Slowly, I float the trowel through the reasonably soft soil. I hit a rock now and then. Flinch and then continue. One by one, the skeletal remains emerge. As I reveal more of each bone, I choose the larger of the paintbrushes to sweep
away the soil without risk of causing further damage. Both arms are intact. A leg. The second leg has separated at the knee. Not unusual. Once all the tissue that holds together the pieces has completely decomposed, joints can and will fall apart.
My fingers gently ply the next piece from the earth. Pelvis. Female. My heart thumps hard against my sternum. There isn’t sufficient light for me to hazard a guess at the age. I would need my measuring instruments and plenty of light for that part. Again, not my job. Renewed purpose has my hands moving a bit more swiftly.

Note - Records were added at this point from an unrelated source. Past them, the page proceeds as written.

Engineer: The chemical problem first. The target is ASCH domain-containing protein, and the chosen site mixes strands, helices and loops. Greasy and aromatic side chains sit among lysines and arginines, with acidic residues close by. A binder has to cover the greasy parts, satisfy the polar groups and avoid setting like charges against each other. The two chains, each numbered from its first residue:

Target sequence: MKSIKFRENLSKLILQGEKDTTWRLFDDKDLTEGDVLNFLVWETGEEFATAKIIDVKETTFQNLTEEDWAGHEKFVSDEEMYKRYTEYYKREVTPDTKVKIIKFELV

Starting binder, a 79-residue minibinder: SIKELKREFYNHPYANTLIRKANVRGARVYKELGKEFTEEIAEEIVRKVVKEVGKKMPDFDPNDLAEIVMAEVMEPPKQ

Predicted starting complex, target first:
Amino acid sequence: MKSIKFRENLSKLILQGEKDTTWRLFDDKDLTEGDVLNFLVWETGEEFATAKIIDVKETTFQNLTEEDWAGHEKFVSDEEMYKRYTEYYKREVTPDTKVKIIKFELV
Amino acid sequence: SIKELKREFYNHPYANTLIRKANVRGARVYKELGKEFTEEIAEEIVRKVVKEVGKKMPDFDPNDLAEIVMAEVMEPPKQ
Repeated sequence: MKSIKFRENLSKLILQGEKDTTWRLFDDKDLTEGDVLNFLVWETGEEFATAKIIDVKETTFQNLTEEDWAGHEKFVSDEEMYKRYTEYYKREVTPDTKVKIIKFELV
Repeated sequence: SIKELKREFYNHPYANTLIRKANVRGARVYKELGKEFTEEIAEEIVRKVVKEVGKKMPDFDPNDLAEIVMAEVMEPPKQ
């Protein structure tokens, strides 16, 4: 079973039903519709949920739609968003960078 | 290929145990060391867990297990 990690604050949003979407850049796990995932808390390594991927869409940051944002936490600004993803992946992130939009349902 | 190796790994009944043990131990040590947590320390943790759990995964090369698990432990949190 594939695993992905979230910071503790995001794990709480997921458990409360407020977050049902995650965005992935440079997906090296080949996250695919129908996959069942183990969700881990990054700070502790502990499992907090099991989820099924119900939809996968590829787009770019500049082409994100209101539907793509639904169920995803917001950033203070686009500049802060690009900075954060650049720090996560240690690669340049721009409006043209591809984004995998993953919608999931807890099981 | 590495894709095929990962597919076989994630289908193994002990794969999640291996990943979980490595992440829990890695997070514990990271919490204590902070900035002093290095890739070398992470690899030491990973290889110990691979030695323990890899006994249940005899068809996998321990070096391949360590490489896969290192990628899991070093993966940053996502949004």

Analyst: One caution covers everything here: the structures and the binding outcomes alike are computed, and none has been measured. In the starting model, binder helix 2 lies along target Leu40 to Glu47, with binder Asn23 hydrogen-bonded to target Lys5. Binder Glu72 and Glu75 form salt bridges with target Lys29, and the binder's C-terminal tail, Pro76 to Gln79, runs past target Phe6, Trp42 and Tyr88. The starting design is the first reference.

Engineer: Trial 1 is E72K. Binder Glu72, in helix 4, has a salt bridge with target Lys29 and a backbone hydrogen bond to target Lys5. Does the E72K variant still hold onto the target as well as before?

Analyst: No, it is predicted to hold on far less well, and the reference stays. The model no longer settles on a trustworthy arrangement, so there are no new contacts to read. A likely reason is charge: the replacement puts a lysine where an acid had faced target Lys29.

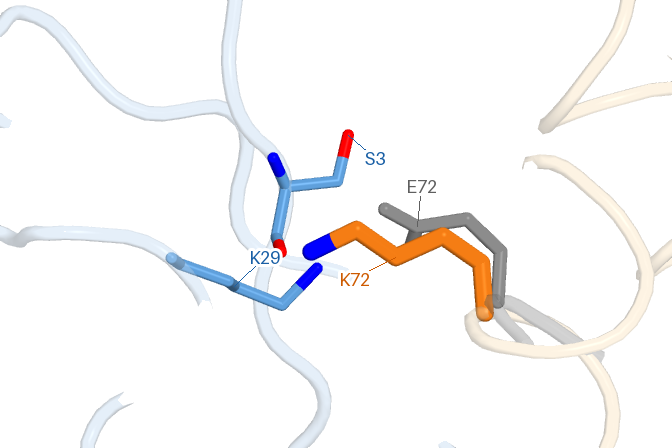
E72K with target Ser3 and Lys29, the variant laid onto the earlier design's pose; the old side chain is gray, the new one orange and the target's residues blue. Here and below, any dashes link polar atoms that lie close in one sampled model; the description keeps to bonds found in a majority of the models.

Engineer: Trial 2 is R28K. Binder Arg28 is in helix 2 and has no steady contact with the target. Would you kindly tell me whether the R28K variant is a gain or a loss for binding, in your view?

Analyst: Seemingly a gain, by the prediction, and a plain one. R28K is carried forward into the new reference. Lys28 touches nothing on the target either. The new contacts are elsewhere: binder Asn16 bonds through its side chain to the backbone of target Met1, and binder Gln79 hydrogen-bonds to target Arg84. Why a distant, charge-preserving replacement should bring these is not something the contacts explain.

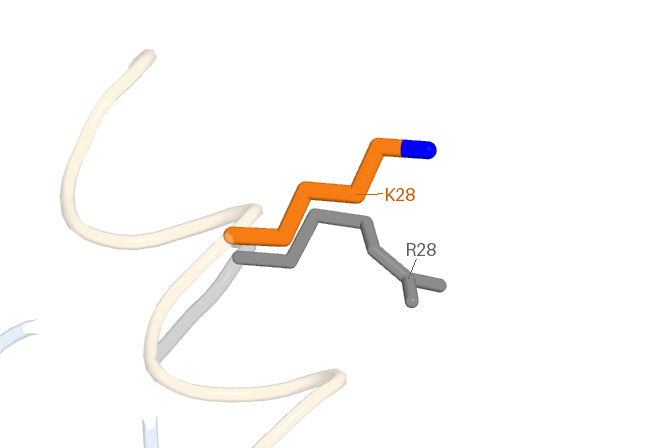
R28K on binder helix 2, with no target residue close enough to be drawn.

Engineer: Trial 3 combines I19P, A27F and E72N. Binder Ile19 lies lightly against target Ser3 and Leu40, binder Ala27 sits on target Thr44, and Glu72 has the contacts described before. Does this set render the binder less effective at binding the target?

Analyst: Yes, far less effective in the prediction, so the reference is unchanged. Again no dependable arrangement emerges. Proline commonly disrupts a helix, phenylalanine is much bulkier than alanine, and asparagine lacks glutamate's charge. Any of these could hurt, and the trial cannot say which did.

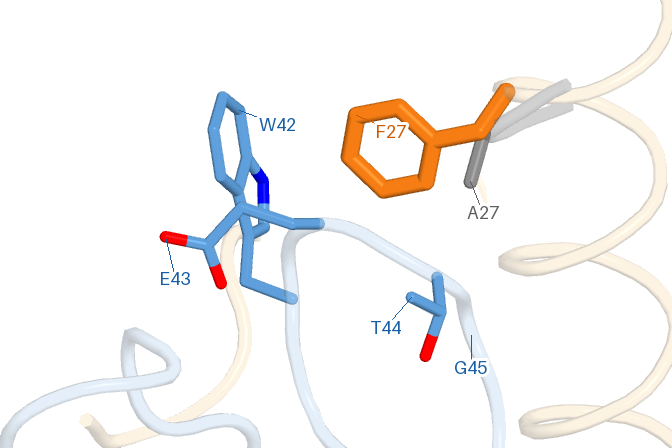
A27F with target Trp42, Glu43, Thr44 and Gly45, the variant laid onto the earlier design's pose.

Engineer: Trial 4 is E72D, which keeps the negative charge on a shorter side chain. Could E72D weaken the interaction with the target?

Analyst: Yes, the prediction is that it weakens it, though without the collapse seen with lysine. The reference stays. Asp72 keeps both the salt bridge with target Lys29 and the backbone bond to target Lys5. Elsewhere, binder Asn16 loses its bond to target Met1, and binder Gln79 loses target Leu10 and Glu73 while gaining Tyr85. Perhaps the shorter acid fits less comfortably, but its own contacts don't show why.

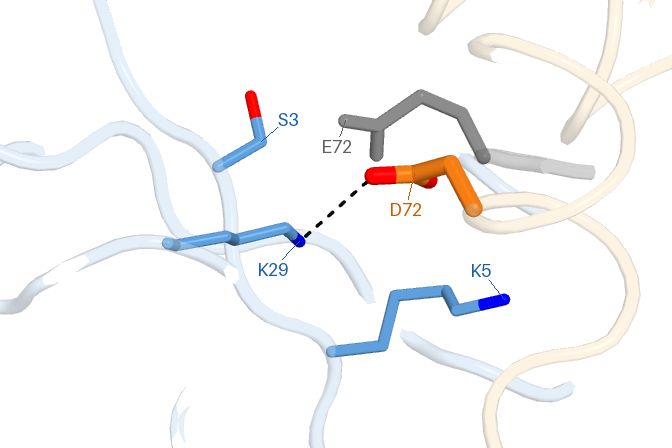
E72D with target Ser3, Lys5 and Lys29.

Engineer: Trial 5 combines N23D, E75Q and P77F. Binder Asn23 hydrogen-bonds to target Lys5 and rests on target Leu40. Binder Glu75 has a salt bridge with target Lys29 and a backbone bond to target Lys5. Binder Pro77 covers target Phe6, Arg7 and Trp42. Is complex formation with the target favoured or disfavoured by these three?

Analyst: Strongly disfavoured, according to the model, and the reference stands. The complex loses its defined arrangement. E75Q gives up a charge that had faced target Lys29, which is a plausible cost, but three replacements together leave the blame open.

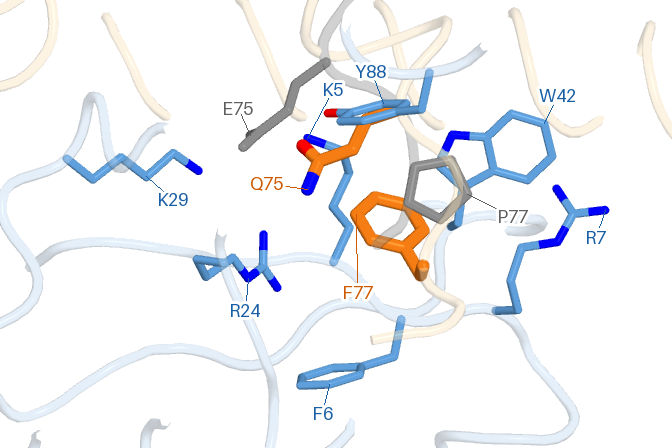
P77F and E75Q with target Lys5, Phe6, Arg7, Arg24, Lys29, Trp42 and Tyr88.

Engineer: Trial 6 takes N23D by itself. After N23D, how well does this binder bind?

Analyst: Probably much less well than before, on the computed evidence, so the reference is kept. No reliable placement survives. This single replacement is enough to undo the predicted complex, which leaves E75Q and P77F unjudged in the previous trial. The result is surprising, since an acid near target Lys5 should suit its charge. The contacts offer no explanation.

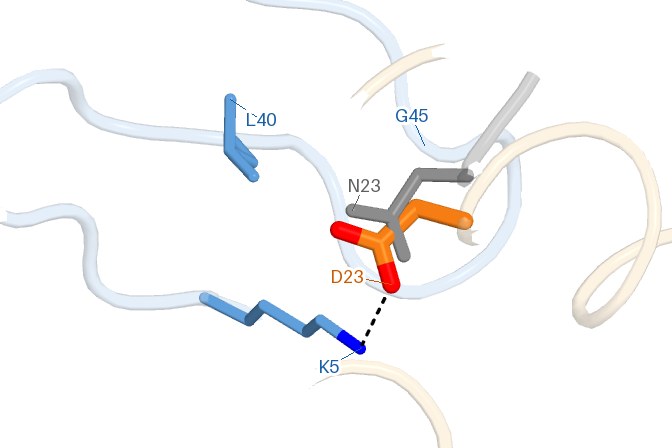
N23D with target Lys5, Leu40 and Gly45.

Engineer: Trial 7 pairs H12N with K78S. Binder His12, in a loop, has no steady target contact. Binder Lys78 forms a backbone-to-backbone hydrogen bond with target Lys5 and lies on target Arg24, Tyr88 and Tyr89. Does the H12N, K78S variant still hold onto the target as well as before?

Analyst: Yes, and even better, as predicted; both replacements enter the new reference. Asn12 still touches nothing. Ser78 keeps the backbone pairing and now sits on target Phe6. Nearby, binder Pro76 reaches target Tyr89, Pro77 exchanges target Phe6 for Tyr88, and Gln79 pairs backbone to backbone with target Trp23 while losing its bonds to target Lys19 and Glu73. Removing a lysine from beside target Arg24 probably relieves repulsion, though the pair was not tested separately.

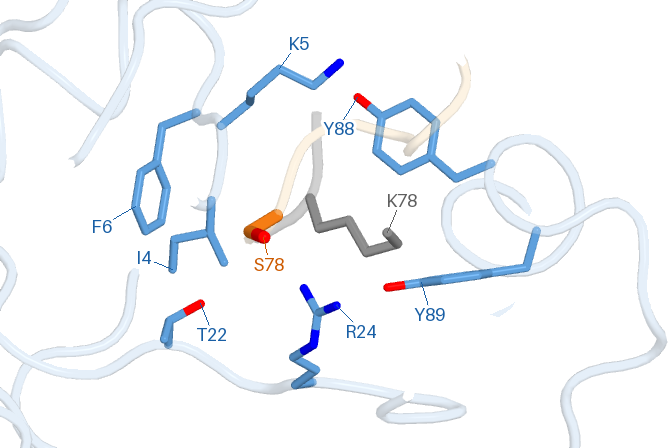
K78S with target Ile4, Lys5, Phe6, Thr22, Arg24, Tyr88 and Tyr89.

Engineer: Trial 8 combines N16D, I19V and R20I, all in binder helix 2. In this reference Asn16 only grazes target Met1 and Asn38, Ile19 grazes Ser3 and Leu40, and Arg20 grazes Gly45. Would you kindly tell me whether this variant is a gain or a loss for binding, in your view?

Could this be Natalie or Stacy? The question ricochets in my brain. I could be touching my sister’s bone…or Stacy’s. My hands tremble and my throat goes so dry I can hardly swallow. I should take a break and have some water but I cannot stop. I need to know. Whatever I find, I cannot be certain of anything until the remains are properly identified using dental and medical records.
I remind myself of this over and over as I continue.
I find a metal snap and what appears to be a zipper, both consistent with those found in jeans or some other type of pants made of cotton or linen that have long since decayed. Cotton and organic fabrics decompose quickly, most of the time within a few months. A small square of synthetic material appears to be the tag from a t-shirt or blouse of some sort.
Ribcage. I hold it in my hands for a moment, an ache throbbing deep inside my own.
Keep going.
Feet. Right one, left one. Partially decomposed sneakers. Blue. Natalie wore sneakers that day but they were pink.
Deep breath. The first set of remains is complete as best I can determine.
I move to the second mound and repeat the process, my movements steady and methodical. Thankfully the bags are large enough so far. There are a considerable number of bags piling up so we may have to rethink how we transport them back up through the entrance and down the mountainside.